According to the source, yes:
“The malignant carcinoma cells, after introduction into normal blastocysts, have given rise to a large variety of normal tissues in three mosaic mice (including one animal still quite incompletely analyzed). The tissues thus far known to have differentiated from the carcinoma implants include melanoblasts, hair follicle dermis, erythrocytes, leucocytes of diverse kinds, liver, thymus, kidneys, and, perhaps most striking of all, sperms. Normal function of these tissues is attested to by production of the 129-strain-specific adult type of hemoglobin, by erythrocytes; immunoglobulins, by plasma cells; MUP, by hepatocytes; glucose-phosphate isomerase, by various tissues; black eumelanin, by melanocytes; elicitation of the phaeomelanin effect, by hair follicle cells; and production of progeny, from eggs fertilized by tumor derived sperms.”
Could you please link to the paper discussing this? I am very interested to learn more. Thanks!
I don’t think this is the original paper I read, but it’s on the same subject and is free.

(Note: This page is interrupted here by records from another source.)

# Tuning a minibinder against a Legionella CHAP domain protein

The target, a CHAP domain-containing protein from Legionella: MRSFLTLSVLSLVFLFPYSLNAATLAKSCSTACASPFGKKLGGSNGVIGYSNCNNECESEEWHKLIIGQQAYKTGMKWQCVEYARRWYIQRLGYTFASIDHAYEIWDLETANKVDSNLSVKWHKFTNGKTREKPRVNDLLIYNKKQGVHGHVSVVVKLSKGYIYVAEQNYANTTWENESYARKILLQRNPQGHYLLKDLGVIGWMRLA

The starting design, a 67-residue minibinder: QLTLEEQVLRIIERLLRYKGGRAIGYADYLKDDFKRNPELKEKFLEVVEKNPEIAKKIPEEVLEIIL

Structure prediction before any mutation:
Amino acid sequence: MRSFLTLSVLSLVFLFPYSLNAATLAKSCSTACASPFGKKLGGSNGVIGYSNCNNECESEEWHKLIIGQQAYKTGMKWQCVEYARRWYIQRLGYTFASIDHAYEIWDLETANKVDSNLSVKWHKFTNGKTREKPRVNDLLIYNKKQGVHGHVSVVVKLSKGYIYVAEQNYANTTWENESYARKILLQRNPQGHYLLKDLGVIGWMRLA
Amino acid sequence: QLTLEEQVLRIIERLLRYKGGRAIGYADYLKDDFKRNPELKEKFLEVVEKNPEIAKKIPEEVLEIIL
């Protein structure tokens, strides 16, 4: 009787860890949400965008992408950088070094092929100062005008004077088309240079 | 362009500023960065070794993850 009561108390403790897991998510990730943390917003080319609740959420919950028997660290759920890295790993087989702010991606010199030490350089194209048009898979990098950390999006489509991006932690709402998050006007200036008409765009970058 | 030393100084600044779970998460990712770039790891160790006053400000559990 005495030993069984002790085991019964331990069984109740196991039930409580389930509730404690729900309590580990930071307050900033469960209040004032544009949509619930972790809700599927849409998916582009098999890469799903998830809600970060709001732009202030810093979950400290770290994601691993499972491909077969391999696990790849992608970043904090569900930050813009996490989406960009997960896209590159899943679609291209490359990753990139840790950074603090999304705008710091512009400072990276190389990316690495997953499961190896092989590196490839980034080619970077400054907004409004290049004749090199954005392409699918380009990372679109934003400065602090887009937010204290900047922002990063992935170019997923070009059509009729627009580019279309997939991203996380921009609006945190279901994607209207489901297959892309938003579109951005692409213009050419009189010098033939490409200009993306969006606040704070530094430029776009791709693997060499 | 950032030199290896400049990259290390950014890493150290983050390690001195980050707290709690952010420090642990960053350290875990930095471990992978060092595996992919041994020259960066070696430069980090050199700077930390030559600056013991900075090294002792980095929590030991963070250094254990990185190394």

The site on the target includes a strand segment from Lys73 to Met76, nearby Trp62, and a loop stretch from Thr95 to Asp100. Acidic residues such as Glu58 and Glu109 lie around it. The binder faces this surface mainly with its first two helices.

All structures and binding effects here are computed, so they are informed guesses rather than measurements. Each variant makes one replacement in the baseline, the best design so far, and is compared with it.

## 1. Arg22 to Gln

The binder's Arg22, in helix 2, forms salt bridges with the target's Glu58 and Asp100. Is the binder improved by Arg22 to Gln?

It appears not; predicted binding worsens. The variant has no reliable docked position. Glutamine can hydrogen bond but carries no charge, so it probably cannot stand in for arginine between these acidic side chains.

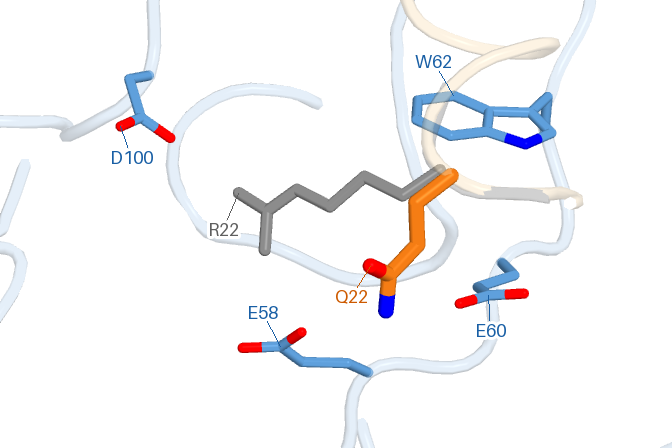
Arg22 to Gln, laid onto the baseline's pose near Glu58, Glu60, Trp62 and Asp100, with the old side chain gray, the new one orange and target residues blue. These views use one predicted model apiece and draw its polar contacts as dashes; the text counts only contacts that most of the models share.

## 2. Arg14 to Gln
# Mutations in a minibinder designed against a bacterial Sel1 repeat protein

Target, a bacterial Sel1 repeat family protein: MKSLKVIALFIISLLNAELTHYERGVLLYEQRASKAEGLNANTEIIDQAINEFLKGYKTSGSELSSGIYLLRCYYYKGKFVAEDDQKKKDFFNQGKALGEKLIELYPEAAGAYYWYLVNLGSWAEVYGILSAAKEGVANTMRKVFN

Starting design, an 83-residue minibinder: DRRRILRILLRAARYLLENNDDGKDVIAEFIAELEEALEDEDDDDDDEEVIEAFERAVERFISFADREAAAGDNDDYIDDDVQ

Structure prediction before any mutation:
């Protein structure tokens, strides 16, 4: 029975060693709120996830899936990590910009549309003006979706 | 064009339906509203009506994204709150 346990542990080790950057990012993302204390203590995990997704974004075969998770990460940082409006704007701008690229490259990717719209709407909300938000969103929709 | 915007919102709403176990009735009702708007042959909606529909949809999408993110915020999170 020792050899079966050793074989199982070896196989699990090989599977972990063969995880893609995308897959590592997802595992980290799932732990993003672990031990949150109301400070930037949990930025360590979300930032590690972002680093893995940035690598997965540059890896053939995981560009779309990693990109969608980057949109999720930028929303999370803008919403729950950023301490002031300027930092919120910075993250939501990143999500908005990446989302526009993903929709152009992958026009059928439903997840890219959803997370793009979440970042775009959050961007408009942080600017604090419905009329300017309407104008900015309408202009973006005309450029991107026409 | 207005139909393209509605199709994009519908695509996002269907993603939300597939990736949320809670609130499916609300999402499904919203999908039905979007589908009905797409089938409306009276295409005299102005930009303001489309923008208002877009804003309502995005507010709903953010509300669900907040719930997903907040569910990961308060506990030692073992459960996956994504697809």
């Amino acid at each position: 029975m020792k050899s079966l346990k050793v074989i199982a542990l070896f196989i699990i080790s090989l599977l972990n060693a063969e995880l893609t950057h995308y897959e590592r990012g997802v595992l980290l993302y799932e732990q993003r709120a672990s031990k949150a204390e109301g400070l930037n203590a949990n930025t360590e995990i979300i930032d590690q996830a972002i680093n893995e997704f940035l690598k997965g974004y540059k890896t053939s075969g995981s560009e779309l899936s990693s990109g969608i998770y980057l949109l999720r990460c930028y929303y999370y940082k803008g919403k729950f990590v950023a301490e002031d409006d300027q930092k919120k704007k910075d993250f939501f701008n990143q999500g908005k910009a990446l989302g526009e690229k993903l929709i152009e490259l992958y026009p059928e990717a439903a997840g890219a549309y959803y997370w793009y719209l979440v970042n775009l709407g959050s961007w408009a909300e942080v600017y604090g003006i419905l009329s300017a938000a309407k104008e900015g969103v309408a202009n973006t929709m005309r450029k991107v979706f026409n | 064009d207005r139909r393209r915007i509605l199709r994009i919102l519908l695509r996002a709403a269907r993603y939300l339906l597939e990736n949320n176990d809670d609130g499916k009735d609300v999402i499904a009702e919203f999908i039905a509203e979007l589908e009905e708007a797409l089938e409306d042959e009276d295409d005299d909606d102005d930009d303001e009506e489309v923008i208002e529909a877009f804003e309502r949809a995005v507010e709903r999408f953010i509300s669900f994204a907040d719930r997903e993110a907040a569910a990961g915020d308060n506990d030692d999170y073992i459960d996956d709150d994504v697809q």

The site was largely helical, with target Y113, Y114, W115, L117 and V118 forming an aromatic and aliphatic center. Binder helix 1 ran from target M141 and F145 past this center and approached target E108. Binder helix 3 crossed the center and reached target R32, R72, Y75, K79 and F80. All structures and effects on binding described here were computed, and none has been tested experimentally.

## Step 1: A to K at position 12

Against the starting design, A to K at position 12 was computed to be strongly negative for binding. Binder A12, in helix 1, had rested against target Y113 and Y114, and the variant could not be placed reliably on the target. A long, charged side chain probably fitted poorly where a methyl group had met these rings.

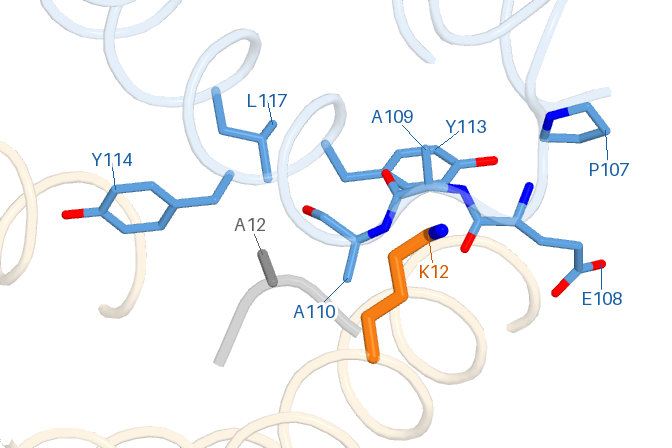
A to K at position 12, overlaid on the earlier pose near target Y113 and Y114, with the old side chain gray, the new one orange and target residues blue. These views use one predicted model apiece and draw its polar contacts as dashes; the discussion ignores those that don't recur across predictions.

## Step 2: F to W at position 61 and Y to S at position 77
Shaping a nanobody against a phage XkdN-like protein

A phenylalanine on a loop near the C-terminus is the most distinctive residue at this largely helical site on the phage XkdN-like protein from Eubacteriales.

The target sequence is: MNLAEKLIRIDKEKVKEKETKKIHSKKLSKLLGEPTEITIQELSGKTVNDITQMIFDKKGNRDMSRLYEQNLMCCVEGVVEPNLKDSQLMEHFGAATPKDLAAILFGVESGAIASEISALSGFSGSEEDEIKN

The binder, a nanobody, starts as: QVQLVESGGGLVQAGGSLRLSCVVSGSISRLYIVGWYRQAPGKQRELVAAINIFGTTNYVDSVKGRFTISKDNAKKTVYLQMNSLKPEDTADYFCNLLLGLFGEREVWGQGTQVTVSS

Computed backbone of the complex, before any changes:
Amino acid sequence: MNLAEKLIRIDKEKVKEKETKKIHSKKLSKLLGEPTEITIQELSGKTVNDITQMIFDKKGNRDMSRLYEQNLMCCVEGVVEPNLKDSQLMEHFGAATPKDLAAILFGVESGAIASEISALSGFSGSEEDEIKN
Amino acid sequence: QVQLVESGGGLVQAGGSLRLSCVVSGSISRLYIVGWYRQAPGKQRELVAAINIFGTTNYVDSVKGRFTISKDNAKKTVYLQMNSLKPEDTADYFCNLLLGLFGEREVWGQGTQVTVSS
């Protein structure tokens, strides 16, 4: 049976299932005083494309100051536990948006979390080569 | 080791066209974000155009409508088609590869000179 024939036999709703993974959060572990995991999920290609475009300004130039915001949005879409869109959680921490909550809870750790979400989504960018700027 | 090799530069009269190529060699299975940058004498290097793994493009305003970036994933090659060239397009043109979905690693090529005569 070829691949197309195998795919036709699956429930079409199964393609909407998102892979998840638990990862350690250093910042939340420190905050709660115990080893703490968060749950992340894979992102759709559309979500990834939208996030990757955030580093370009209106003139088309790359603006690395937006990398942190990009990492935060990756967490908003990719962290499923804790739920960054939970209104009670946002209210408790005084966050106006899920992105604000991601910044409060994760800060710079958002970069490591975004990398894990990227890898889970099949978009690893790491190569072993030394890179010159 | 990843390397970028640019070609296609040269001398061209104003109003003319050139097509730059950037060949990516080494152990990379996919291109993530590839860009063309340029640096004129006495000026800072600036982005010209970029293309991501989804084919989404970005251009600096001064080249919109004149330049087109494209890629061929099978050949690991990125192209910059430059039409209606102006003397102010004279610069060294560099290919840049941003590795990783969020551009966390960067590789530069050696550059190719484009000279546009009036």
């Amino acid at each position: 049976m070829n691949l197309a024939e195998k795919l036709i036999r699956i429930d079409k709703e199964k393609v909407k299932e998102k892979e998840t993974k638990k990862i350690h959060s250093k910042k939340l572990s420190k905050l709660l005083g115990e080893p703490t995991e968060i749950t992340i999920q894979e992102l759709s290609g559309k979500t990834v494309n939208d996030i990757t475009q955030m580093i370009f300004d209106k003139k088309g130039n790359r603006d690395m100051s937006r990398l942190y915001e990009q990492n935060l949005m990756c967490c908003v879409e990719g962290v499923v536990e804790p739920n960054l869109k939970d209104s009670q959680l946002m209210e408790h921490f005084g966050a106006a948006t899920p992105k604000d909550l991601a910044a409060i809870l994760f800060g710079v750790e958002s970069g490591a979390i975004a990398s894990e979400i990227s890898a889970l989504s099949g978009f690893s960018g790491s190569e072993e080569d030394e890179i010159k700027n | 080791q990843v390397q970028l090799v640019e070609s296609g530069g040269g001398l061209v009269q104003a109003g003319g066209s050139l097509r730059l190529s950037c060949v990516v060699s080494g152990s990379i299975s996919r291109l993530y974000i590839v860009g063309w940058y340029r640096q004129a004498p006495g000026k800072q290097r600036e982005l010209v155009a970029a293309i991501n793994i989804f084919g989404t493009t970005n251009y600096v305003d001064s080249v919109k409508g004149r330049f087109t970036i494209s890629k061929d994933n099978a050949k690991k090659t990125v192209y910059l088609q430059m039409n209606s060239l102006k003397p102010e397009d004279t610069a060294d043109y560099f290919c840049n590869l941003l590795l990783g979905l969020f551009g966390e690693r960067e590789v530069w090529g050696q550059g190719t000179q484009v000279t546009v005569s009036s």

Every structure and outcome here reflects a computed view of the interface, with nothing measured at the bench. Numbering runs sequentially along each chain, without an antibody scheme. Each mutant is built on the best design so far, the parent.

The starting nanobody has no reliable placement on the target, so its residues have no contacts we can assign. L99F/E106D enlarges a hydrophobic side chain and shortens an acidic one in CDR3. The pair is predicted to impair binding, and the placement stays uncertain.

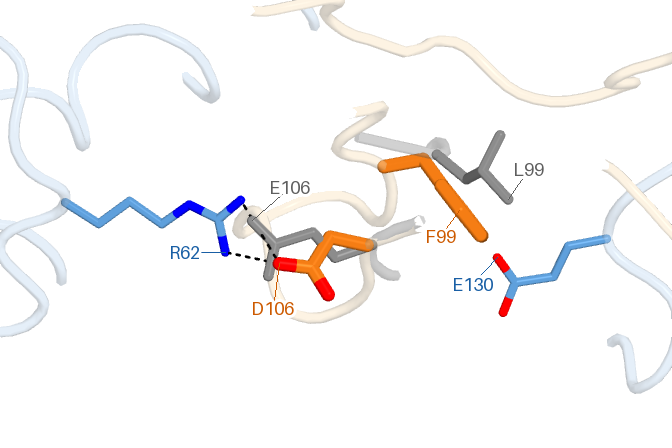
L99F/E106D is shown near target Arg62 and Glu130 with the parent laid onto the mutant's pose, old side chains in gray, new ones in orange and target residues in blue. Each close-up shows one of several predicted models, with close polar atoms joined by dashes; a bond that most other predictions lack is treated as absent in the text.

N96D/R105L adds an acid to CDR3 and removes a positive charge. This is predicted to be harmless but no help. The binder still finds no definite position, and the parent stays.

Were the cells the ‘age’ of the original donor, the rat that had cancer? Like the clone of the sheep that was born middle aged because the donor was middle aged, except that this rat would be weirdly lumpily young and old at the same time.
Or are these sort of cancer cells ‘young’ as well as embryonic?
I have read this a couple times and still have trouble wrapping my mind around the wonderful weirdness. A cancer became a rat. A healthy rat.
Proof of course, that the rat is the devil’s lap-dog but we all knew that. I wonder what kind of grimoire this guy used and if he has succeeded in creating homunculus or golems.
There is definitely a horror tale in there somwhere.
I find that I would really like to meet the very odd guy who wondered this, given that I’ve wondered the same thing myself.
How would teratomas stack up as sources of embryonic (sorta) stem cells? Also, cancers of poorly differentiated cells are the deadliest. Maybe all cancers get an advantage as they become more embryonc, because what cells reproduce faster than those in the embryo?